For this kind of hunting I know of no better place in America than New England, and no better town in which to begin than the sleepy old village of Concord, twenty miles northwest of Boston. On the occasion of a recent visit, we walked out Monument Street and made our first stop at a point in the road immediately opposite the "Old Manse." A party of school-children were just entering. Had we been looking at the grove on the hillside, at the opposite end of the town, where Hawthorne used to walk to and fro, composing the "Tanglewood Tales," we might have supposed they had come to catch a few echoes of the famous story-teller's voice, and I should have made a photograph with the children in it. But here they did not seem so appropriate, and we waited until they had gone. When all was quiet again, it did not require a very vigorous imagination to look down the vista of black-ash trees seen between the "two tall gate-posts of rough-hewn stone," and fancy a man and woman walking arm in arm down the avenue toward the weather-stained old parsonage, its dark sides scarcely visible beneath the shadows of the overarching trees. The man is of medium height, broad-shouldered, and walks with a vigorous stride, suggesting the bodily activity of a young athlete. His hair is dark, framing with wavy curves a forehead both high and broad. Heavy eyebrows overhang a pair of dark blue eyes, that seem to flash with wondrous expressiveness, as he bends slightly to speak to the little woman at his side. His voice is low and deep, and she responds to what he is saying with an upward glance of her soft gray eyes and a happy smile that clearly suggest the sunshine which she is destined to throw into his life.

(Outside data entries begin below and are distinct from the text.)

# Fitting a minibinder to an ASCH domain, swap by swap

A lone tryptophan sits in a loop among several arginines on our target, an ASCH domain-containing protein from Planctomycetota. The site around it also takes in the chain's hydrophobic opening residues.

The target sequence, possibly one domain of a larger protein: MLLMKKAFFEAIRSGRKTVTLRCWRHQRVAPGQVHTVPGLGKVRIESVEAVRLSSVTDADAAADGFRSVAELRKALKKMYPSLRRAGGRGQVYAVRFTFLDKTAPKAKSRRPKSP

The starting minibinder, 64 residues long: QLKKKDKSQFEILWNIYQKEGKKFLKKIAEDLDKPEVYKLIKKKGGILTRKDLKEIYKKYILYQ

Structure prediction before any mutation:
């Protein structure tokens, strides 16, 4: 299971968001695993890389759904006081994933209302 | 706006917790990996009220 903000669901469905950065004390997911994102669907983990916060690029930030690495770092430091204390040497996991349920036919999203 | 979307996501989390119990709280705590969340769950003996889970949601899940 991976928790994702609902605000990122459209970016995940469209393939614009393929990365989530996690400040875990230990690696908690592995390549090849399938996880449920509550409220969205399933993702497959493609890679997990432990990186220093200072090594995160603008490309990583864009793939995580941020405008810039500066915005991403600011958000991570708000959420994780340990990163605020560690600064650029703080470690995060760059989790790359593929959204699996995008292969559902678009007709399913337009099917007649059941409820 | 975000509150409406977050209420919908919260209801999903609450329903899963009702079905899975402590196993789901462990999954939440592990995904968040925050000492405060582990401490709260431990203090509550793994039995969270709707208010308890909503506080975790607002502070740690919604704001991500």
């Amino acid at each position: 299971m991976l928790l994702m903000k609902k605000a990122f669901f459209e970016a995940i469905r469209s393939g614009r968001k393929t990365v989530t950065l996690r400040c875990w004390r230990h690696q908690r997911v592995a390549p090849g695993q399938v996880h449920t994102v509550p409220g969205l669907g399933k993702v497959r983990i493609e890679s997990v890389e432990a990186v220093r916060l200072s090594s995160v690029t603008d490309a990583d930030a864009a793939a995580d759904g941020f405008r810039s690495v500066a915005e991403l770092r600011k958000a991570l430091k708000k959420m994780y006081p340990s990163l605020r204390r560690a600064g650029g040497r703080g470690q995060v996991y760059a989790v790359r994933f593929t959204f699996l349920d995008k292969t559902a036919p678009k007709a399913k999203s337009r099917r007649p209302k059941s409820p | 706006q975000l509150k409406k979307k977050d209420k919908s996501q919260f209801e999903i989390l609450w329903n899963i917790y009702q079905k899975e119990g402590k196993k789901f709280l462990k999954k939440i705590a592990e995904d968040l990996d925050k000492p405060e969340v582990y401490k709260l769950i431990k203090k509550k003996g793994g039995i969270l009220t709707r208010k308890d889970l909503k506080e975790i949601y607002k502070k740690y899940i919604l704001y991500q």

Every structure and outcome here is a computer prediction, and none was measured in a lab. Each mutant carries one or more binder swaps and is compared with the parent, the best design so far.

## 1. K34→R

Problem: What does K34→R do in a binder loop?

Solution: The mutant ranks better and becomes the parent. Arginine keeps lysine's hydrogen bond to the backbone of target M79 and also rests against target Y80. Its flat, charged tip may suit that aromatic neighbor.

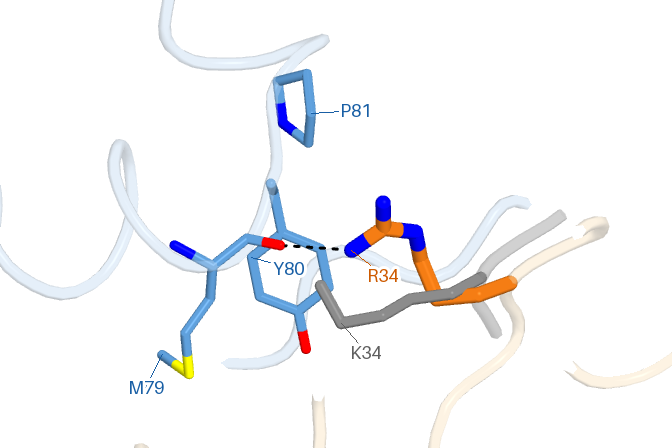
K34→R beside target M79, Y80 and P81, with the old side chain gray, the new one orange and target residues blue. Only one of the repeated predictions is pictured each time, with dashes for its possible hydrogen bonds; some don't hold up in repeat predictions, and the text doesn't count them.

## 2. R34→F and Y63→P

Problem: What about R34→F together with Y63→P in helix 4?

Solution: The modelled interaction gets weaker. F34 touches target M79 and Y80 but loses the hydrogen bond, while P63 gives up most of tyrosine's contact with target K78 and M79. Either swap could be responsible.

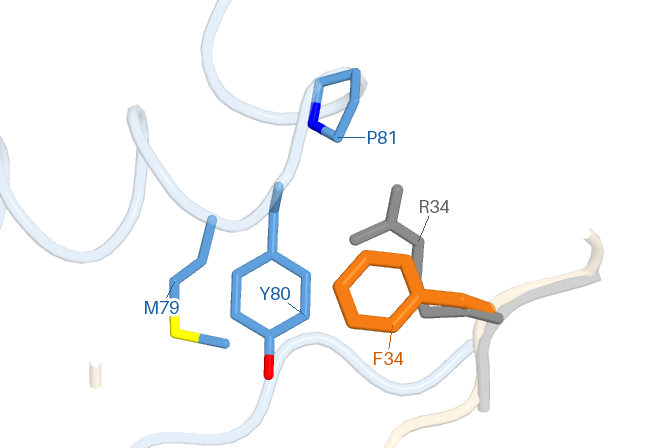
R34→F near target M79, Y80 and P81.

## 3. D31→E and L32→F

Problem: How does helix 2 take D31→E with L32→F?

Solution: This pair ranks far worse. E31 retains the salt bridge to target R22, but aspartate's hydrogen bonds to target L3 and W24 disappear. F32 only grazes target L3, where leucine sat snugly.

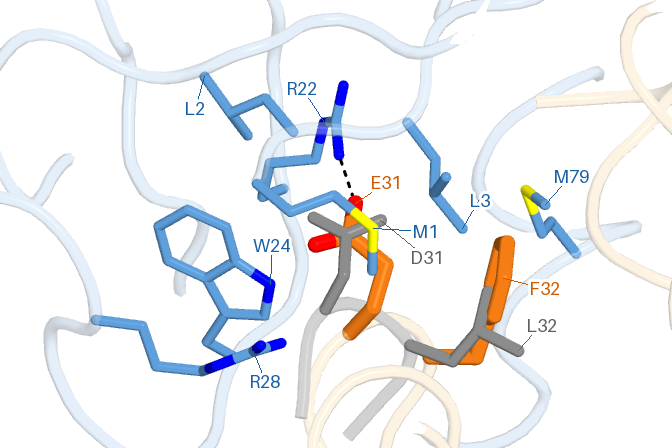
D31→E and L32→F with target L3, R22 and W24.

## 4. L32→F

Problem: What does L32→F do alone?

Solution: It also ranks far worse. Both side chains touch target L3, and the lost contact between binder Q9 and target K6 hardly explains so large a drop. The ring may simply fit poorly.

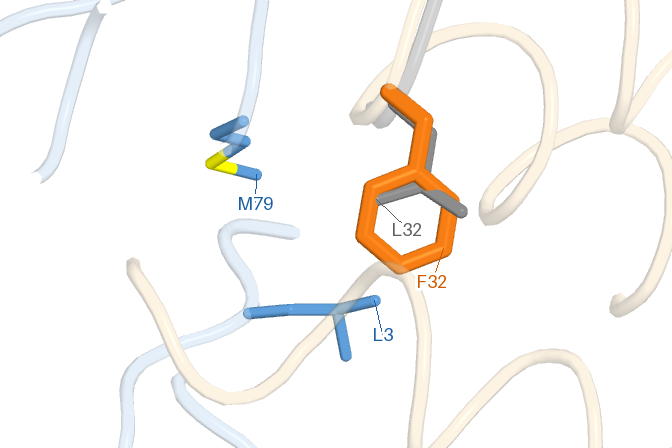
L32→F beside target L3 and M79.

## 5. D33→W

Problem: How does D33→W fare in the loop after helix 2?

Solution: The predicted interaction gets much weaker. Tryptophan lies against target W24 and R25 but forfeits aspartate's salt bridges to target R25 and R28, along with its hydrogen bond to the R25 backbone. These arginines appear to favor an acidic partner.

Thus Nathaniel Hawthorne and Sophia Peabody, his bride, on a day in July, 1842, passed into the gloomy old house where they were to begin their honeymoon. I say "begin" because it was not like the ordinary honeymoon that ends abruptly on the day the husband first proposes to go alone on a fishing excursion. Nor was it like that of a certain "colored lady" whom I once knew. On the day following the wedding she left William to attend to his usual duties in the stable and the garden while she started on a two weeks' "honeymoon" trip to her old Virginia home, explaining afterward that she "couldn't afford to take dat fool niggah along, noway."

The Hawthorne honeymoon was one of that rare kind which begins with the wedding bells and has no ending. They were married lovers all their days. Hawthorne had seen enough of solitariness in his bachelorhood to appreciate the rare companionship of his gifted wife, and he wanted nothing more. The dingy old parsonage was a Paradise to them and the new Adam and Eve invited no intrusions into their Eden. Some of their friends came occasionally, it is true, but Hawthorne records that during the next winter the snow in the old avenue was marked by no footsteps save his own for weeks at a time. And his loving wife, though she had come from the midst of a large circle of friends, found only happiness in sharing this solitude.

During the three years in which Hawthorne lived in this "Old Manse," he seldom walked through the village, was known to but few of his neighbors, never went to the town-meeting, and not often to church, though he lived in a house that had been built by a minister and occupied by ministers so long that "it was awful to reflect how many sermons must have been written there."